Job invalidation also happens when the set of inputs changes, i.e. an input is added or removed.
Job types #
Independent of the python job classes, ppg2 considers three types of jobs internally:
- Output jobs - Job’s whose output must exist after the graph is evaluated.
- Ephemeral jobs - Jobs whose output must exist while it’s direct downstreams are evaluated, but can be cleaned up right afterwards.
- Always jobs - Jobs that we always need to evaluate: invariants for example.
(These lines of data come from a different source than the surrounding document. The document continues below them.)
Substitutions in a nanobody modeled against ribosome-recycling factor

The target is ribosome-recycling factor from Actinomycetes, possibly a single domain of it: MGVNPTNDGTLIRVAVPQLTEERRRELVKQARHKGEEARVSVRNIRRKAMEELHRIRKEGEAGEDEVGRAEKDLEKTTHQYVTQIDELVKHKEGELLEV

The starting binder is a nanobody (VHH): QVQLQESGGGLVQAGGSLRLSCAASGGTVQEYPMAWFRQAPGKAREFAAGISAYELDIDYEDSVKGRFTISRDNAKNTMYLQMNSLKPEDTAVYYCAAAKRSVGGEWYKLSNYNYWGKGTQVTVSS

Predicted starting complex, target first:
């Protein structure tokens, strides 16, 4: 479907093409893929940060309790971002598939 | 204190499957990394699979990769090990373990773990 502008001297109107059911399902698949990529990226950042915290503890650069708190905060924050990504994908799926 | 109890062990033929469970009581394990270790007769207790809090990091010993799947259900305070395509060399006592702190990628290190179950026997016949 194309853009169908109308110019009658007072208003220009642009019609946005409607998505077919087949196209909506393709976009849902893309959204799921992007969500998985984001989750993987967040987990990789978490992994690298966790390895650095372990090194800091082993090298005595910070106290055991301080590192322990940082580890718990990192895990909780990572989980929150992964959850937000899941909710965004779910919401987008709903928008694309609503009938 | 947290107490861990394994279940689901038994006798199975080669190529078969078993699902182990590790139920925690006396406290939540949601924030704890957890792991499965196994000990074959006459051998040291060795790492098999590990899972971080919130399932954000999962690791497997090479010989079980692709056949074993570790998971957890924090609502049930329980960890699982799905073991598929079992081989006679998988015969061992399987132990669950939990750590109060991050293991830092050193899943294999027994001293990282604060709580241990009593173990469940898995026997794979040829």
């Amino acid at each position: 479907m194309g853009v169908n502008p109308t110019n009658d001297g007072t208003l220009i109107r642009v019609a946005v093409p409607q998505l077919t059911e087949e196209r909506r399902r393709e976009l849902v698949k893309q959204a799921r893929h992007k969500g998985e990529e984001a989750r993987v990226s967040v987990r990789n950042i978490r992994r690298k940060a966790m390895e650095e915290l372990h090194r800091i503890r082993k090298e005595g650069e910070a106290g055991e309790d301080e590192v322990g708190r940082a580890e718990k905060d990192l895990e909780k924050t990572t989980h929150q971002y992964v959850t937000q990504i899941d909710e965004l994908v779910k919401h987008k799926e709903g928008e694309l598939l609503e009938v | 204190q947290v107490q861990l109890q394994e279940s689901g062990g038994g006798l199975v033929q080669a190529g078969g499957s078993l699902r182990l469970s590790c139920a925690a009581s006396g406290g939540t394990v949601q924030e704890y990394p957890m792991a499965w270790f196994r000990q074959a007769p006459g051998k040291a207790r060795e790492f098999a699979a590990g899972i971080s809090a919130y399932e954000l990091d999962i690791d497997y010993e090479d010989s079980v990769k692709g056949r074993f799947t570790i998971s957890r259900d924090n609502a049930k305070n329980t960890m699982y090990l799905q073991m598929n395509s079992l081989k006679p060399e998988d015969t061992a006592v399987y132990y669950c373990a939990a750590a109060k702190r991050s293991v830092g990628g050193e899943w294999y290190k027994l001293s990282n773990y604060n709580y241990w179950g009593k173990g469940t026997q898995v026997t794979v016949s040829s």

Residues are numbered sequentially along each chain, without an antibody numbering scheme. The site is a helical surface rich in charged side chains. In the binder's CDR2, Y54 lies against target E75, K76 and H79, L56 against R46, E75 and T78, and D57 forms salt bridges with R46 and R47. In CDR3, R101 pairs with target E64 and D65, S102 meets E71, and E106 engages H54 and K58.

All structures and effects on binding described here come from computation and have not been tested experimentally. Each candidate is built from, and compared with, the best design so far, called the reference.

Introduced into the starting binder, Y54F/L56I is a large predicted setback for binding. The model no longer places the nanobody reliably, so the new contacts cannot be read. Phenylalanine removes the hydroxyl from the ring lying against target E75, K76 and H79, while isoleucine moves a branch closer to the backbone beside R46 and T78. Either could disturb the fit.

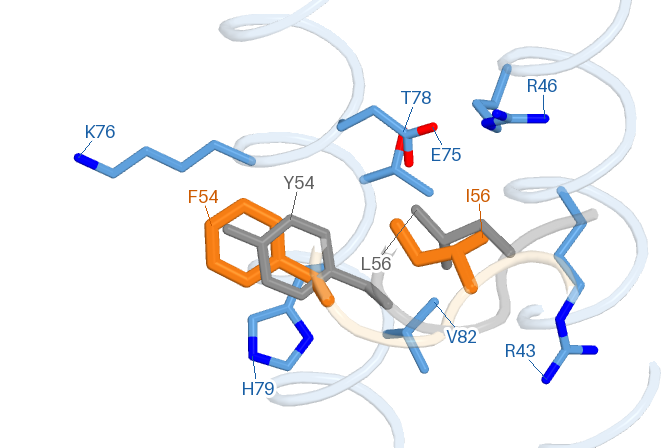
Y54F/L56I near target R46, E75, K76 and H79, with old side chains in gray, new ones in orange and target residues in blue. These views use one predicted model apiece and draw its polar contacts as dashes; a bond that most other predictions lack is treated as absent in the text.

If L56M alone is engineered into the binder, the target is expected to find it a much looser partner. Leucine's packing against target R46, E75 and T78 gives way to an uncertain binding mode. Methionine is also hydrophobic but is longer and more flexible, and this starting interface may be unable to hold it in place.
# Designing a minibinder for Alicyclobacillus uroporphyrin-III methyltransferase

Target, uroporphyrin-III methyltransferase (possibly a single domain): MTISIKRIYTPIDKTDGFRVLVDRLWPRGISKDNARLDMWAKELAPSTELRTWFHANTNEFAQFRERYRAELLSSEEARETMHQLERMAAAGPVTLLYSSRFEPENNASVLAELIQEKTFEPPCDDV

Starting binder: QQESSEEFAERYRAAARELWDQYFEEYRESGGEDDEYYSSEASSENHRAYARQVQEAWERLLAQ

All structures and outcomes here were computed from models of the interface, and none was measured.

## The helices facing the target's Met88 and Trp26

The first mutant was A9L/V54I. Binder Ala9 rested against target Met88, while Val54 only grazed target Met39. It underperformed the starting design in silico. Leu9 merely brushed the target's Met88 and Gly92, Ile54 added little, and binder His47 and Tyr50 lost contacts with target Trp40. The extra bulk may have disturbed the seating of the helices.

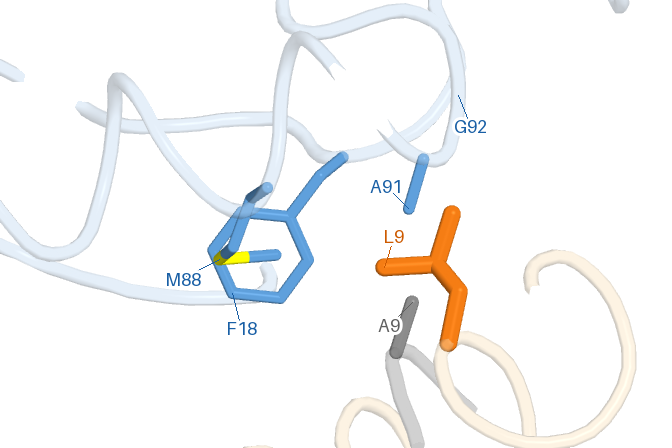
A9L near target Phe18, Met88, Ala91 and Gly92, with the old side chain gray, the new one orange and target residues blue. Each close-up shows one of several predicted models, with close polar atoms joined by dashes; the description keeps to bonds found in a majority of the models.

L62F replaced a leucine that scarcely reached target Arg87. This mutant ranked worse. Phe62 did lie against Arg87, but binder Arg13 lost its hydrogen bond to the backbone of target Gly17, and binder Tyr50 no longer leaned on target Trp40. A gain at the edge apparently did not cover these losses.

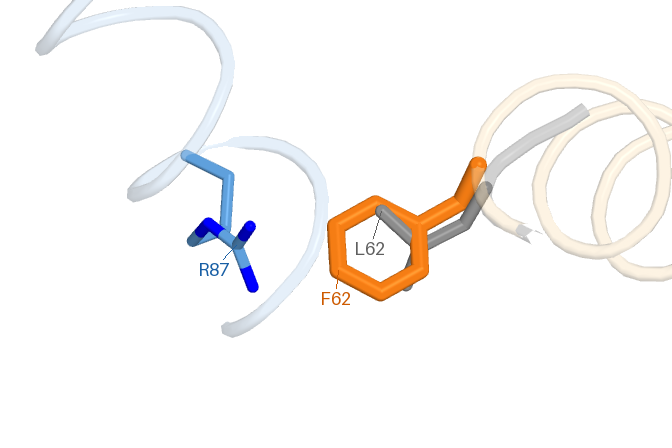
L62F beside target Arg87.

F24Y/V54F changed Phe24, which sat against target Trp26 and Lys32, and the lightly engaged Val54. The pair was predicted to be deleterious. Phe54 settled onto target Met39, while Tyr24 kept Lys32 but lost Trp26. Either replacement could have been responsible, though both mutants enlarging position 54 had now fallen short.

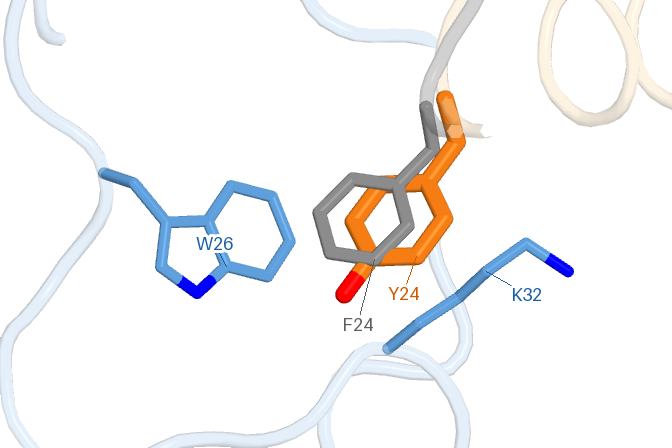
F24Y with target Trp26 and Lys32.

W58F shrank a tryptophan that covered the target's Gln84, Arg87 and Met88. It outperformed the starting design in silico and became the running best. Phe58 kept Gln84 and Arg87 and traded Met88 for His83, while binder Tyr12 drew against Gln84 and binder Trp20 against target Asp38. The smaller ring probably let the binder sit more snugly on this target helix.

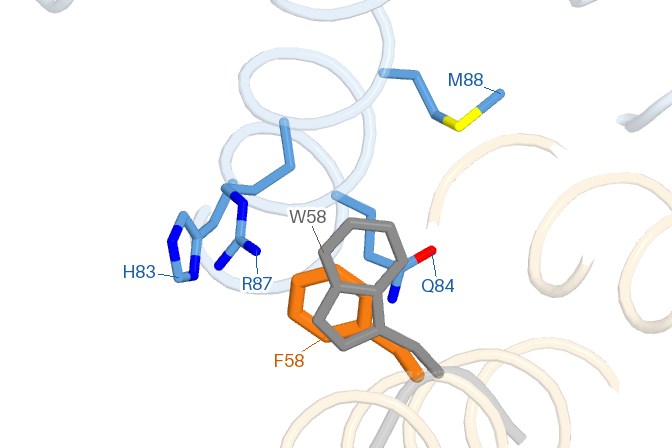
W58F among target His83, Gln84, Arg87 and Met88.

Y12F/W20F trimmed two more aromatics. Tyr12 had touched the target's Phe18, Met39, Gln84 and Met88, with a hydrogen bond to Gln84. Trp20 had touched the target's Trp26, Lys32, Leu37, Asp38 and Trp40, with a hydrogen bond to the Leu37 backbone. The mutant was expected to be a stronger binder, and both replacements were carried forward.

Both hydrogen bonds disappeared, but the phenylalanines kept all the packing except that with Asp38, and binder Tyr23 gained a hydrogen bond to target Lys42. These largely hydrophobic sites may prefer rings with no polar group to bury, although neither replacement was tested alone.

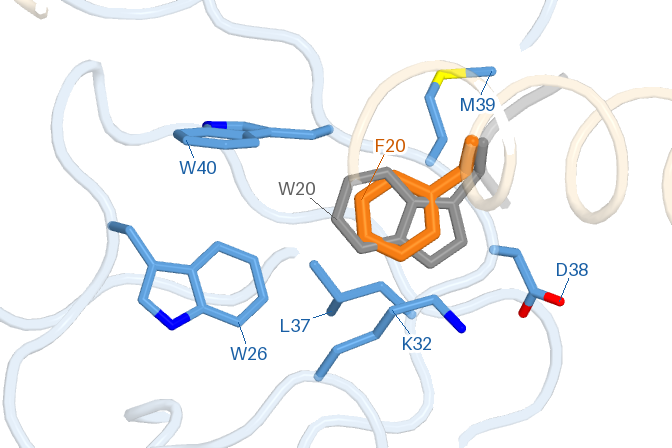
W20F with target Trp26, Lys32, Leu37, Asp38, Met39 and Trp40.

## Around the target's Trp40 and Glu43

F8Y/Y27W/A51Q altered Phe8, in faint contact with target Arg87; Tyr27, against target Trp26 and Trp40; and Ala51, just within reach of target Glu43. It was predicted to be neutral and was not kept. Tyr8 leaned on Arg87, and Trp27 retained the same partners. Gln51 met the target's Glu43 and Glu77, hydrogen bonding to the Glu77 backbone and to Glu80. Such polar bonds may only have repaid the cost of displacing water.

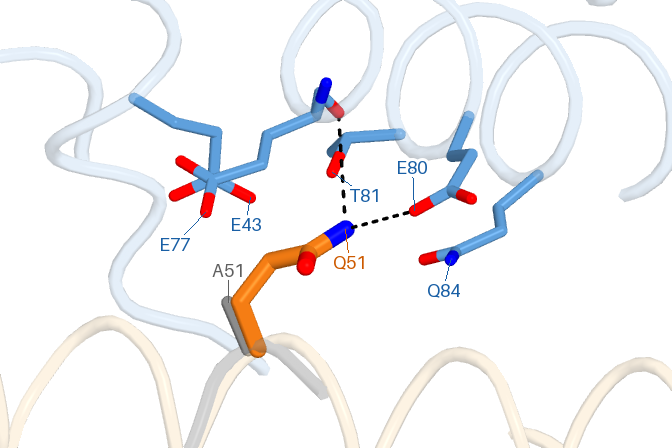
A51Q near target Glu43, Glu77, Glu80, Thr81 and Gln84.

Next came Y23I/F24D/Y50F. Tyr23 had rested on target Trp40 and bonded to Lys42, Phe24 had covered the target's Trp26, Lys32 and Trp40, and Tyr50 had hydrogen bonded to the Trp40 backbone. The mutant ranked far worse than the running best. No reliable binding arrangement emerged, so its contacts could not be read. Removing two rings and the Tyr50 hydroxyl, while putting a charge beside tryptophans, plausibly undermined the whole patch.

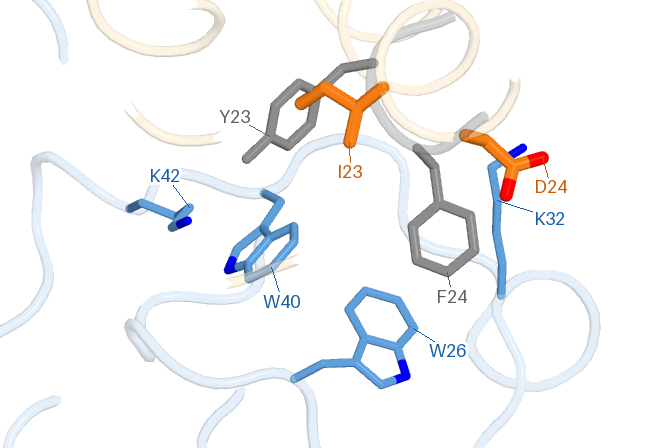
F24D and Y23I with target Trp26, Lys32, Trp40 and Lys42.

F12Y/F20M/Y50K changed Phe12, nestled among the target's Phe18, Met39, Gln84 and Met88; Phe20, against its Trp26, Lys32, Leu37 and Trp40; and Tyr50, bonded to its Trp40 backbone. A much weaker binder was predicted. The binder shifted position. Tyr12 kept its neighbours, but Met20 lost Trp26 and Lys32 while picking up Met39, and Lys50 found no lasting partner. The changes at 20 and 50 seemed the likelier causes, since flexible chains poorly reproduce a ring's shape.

If we had only output & always, the internal evaluation engine would be straight forward. But with the rules around ephemeral jobs - they are only done if a downstream ’needs’ them, but if they’re invalidated themselves, they can invalidate downstreams - it’s a fairly gnarly state machine.
Job names (job_ids) #
All our jobs have a unique name, which is how the ppg2 keeps track of them. For the file related jobs they are (relative) paths (The constructors usually can take a pathlib.Path as well, but the job_id is always a string). For jobs with multiple file outputs, the job_id is the sorted list of files, concatenated with ‘:::’.
Jobs vs files #
A job may produce multiple files, and dependant jobs may depend on only a subset of them (using job_obj.depends_on(filename). This is all handled behind the scenes.
Comparing ‘outputs’ #
Depending on the job type, we store more than a simple hash. For example for file generating jobs, we store the file size and modification time as well. This allows us to not calculate the hash every time. (We do not defend against modifications of files outside ppg runs that preserve these two meta datums).
Process management #
Modern systems have many cores. Python comes from 1992 when the number of cores was 1. Accordingly, python has a ‘global interpreter lock’ that effectively limits the concurrency of python programs, with the exception of C-extensions, to only one core.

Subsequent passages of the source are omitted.